**What to do**: All lines in the material with the string "loop" should be listed.

***** Supplied entries

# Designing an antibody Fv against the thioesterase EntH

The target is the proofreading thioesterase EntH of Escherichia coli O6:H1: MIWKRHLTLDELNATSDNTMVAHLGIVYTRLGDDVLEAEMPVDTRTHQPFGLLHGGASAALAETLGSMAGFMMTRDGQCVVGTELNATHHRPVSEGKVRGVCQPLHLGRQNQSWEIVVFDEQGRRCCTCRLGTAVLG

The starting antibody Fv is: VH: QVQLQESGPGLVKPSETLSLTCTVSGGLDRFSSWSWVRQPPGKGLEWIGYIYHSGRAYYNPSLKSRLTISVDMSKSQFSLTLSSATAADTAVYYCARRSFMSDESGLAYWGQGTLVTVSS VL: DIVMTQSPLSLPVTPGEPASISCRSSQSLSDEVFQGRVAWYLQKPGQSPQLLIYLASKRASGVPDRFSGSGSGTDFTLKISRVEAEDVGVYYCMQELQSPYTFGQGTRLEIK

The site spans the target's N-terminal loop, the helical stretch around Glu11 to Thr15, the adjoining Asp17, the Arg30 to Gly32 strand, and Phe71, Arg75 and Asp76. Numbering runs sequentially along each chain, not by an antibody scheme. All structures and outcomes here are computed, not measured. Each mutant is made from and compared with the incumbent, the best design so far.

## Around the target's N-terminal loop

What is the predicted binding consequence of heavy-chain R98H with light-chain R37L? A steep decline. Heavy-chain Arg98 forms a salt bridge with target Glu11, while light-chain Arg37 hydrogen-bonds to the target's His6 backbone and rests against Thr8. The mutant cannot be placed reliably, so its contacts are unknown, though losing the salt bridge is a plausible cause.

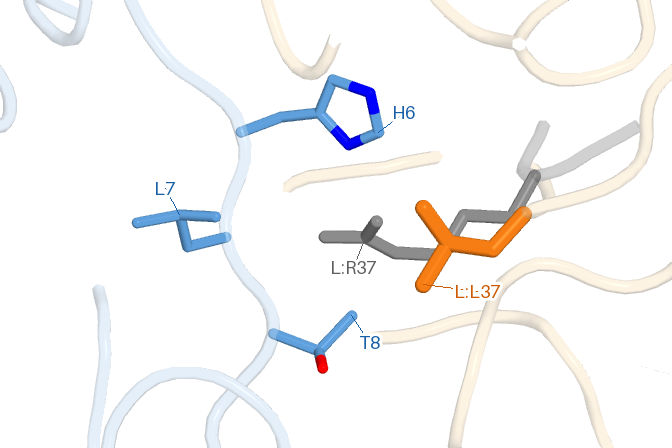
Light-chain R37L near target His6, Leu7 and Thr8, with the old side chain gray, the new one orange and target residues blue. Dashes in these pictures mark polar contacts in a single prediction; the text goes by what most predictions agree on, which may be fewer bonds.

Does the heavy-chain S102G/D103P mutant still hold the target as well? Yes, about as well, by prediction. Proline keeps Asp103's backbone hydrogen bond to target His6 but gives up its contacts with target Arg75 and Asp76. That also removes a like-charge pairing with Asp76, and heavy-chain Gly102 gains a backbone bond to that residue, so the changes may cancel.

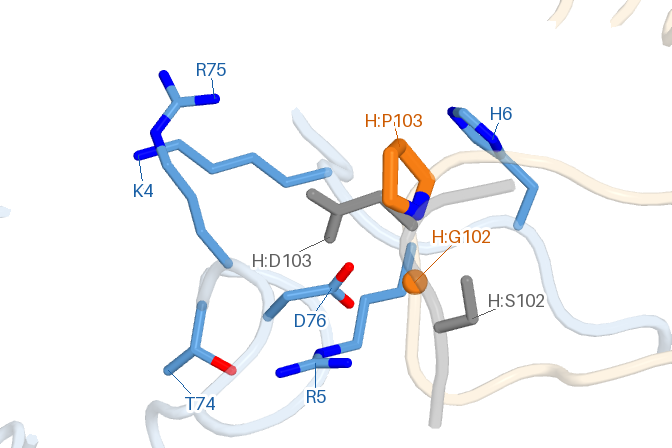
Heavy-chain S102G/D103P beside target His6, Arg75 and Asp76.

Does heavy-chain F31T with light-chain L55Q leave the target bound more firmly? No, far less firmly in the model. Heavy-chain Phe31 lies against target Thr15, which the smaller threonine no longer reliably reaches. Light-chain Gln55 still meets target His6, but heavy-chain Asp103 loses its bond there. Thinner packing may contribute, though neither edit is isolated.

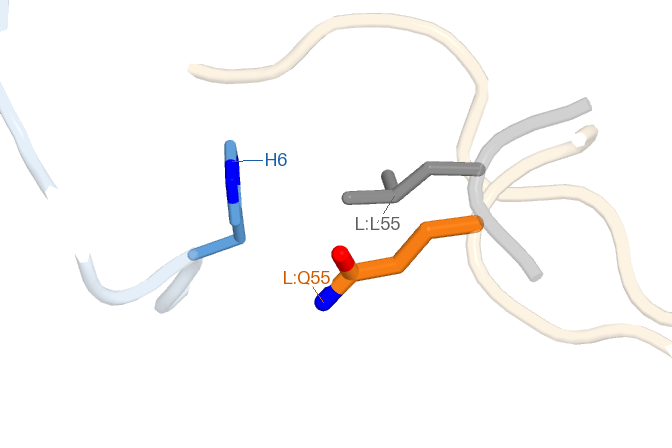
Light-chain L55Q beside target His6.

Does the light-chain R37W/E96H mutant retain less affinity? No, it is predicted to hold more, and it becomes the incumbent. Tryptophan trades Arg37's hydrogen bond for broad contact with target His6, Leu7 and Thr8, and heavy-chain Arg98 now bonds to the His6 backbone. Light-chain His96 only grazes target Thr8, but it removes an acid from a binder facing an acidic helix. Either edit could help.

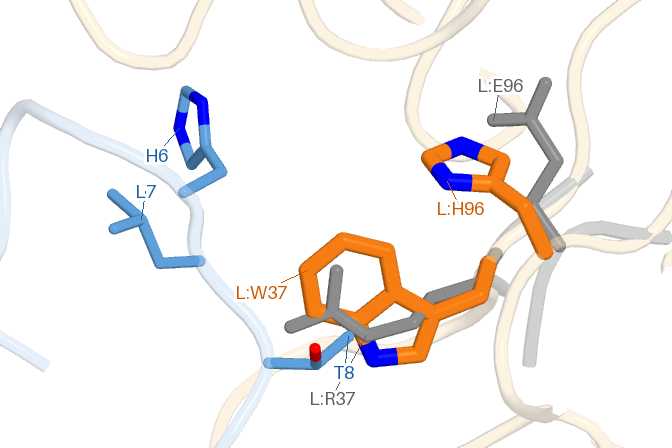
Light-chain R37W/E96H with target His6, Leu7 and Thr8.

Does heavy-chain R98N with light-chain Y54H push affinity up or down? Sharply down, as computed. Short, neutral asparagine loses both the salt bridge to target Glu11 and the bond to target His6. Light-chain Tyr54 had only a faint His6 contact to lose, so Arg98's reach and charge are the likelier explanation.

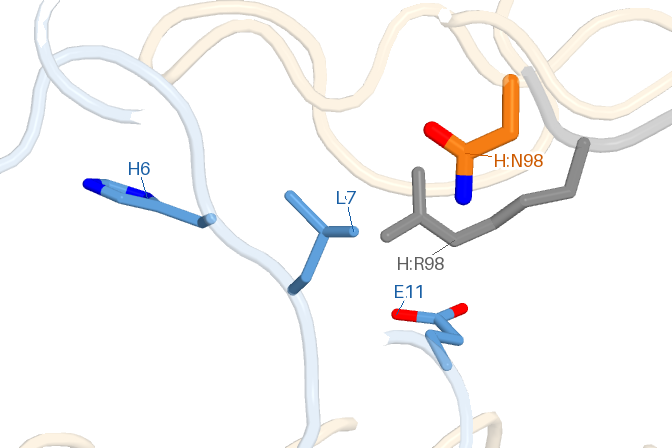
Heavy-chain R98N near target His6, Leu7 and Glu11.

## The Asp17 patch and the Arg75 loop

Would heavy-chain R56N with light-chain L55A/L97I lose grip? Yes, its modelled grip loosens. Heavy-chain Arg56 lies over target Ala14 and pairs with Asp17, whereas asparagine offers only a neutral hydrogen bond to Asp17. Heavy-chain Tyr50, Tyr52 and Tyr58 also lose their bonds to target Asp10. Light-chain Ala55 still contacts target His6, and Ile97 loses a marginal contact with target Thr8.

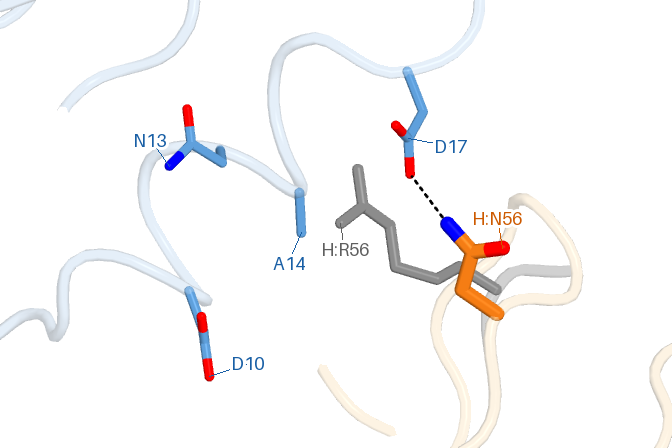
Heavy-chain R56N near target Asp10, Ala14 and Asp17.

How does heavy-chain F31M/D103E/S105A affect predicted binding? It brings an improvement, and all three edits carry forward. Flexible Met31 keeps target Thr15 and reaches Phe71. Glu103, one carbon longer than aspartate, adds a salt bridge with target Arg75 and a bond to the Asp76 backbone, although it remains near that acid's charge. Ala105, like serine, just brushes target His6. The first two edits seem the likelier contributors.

**********

**Answer box**:
The site spans the target's N-terminal loop, the helical stretch around Glu11 to Thr15, the adjoining Asp17, the Arg30 to Gly32 strand, and Phe71, Arg75 and Asp76. Numbering runs sequentially along each chain, not by an antibody scheme. All structures and outcomes here are computed, not measured. Each mutant is made from and compared with the incumbent, the best design so far.
## Around the target's N-terminal loop
## The Asp17 patch and the Arg75 loop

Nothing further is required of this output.